Abstract

Hans Magnus Enzensberger’s speech reflects the growing political activism of many writers. Drawing parallels to the failed Revolution of 1848–49 and sharply criticizing the government, Enzensberger calls on his audience to fight the emergency laws.

Protest against the State of Emergency Constitution (May 28, 1968)

  • Hans Magnus Enzensberger

Source

This gathering, my many dear and familiar faces, has one flaw. It is being held in front of the camera but behind closed doors. The vanguard in the fight against the emergency laws is standing outside. They were not given tickets. Apparently, we are to remain among ourselves. Apparently, they want to treat us like a horde of intellectual princes. Apparently, the organizers think we are prominent.
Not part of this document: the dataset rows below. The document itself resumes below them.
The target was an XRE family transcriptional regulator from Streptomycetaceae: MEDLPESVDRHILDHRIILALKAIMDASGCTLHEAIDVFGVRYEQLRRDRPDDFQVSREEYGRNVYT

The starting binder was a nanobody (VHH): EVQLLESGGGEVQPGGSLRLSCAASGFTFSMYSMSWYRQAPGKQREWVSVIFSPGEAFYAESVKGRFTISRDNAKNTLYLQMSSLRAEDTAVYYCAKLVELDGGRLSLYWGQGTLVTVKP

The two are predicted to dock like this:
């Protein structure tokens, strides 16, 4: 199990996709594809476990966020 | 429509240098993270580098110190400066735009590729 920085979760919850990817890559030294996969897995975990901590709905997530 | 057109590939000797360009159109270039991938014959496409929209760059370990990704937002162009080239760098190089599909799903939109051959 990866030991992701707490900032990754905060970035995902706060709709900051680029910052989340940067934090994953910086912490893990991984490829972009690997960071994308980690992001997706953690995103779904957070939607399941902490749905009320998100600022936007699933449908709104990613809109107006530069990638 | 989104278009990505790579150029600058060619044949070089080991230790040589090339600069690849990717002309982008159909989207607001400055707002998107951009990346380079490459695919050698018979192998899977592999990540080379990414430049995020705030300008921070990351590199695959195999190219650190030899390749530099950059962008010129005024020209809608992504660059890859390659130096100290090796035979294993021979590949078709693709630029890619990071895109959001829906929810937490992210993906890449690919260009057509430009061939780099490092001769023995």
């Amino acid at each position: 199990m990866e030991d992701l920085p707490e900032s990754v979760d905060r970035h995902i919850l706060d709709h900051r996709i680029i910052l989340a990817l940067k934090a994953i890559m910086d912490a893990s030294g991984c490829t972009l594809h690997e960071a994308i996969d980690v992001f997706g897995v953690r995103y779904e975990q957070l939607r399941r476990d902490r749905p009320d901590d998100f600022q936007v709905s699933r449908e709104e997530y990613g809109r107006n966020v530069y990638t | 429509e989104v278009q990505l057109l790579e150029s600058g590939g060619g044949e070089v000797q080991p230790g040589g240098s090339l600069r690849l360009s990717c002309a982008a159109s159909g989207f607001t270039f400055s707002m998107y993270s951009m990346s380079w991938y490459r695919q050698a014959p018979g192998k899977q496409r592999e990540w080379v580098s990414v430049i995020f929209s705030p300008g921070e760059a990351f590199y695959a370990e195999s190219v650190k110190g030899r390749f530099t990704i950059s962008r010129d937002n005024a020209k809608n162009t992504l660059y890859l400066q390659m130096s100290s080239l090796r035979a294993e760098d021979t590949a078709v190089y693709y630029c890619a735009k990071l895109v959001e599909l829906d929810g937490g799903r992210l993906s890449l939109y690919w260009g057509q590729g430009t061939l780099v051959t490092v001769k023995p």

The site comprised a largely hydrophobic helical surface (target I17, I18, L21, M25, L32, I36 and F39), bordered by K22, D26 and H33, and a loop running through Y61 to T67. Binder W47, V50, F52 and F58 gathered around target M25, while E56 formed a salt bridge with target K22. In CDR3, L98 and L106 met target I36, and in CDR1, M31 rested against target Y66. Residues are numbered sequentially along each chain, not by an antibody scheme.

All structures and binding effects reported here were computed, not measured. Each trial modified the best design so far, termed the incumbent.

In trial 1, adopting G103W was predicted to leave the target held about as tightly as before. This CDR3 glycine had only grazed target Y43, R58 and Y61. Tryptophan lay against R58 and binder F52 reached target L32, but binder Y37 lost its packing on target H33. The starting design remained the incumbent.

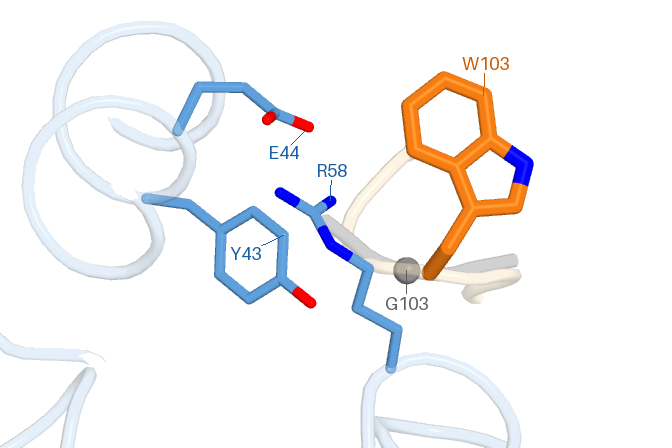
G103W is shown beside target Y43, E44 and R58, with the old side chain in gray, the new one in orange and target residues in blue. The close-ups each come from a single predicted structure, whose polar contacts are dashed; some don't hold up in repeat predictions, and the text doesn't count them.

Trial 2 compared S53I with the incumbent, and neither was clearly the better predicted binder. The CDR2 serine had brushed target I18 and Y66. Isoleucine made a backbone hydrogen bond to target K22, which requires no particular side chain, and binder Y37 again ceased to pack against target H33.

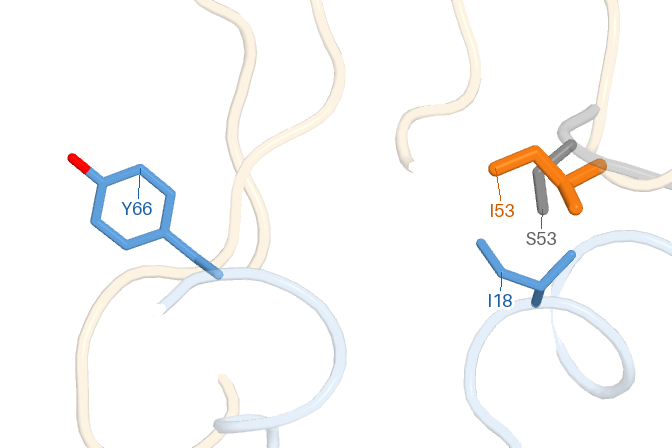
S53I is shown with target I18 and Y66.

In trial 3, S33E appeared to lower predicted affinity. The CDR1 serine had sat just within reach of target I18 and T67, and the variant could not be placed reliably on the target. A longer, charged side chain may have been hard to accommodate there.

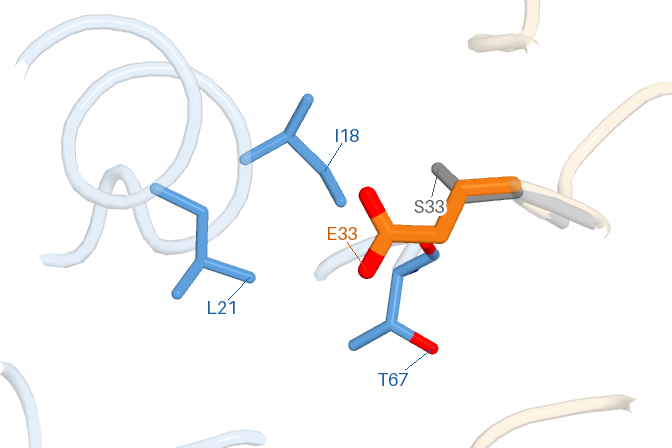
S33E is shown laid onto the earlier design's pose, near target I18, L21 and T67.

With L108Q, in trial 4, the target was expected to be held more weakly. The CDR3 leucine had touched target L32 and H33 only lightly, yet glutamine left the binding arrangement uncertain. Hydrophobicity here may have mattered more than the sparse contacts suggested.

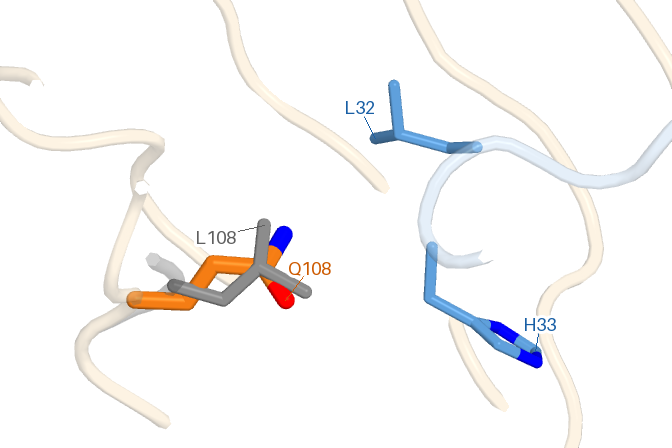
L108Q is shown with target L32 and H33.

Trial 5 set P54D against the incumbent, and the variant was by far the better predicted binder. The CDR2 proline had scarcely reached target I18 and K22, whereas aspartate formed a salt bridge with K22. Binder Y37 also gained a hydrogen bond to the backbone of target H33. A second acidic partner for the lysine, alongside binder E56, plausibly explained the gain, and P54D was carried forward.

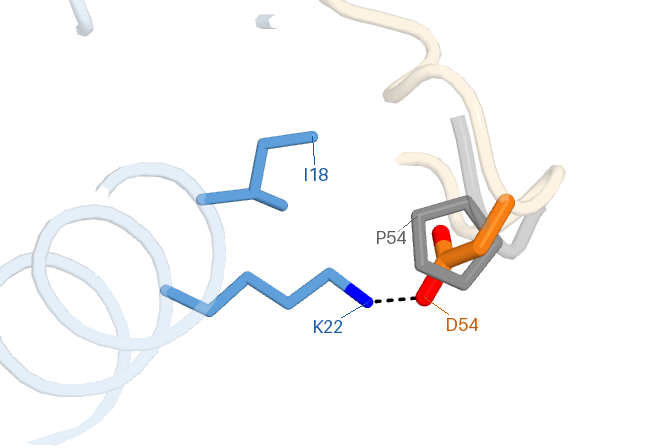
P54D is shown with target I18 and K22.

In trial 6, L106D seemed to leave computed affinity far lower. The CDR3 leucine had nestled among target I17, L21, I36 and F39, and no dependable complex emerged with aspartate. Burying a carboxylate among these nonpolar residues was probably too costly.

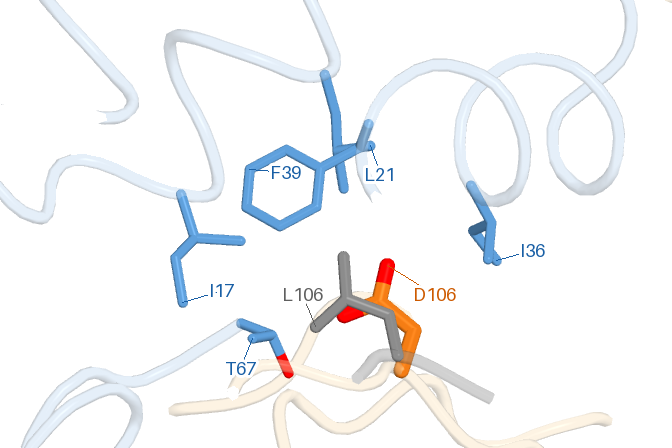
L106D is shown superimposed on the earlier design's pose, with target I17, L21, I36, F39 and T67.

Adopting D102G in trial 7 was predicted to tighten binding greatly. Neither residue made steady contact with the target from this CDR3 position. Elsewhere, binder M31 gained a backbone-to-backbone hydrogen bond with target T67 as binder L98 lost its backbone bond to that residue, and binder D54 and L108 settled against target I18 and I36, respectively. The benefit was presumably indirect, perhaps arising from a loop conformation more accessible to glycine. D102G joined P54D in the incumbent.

Apparently, a distinction is supposed to be made here between the so-called pressure of the street and the kind of protest that eases the conscience of those in the orchestra seats.

This closed society is the ghostly caricature of another gathering of notables. In 1848, a few hundred bourgeois professors, writers, and lawyers gathered in Frankfurt’s Paulskirche. There wasn’t a single student or worker among them.

You know how that story ended. In the fall of ’48, these gentlemen summoned the army and had soldiers shoot at ordinary people right outside the doors of the Paulskirche. Then they joined forces with the Prussian reaction. That didn’t help them much; for in the end the soldiers rewarded them by dispersing them with drawn sabers.

This is an instructive story. Its moral was exquisitely formulated by the federal chancellor of the time, Friedrich Wilhelm IV. He said, and he has been correct to this day, “Only soldiers help against democrats.”

That is, in a historical nutshell, the essence of the State of Emergency Laws. And why is it that first the police, then the federal border police, and then the military are used to defend against democrats? Because the rule of a tiny minority, the rule of capital, can no longer be upheld by any other means. That is why the ailing parliament dispossesses itself; that is why the system openly proclaims the end of its legitimacy. And that is why it is no use for the dear, familiar cultural celebrities to remain among themselves and proclaim what cultural celebrities are in the business of proclaiming, namely, their misgivings. The State of Emergency Constitution will not respect orchestra seats. It will disperse gatherings like this one with tear gas when the time comes. The capitalists and the party leaders and the union bosses who govern us will not listen to us. They will play deaf and dumb, just like De Gaulle and Pompidou, until we, together with the students and the workers, take to the streets and express ourselves a little more clearly. On the streets there are no celebrities anymore, and we don’t need an admission ticket for a strike.

The moral is clear: misgivings are not enough, suspicion is not enough, protest is not enough. Our goal has to be this: let us finally create French conditions in Germany, too.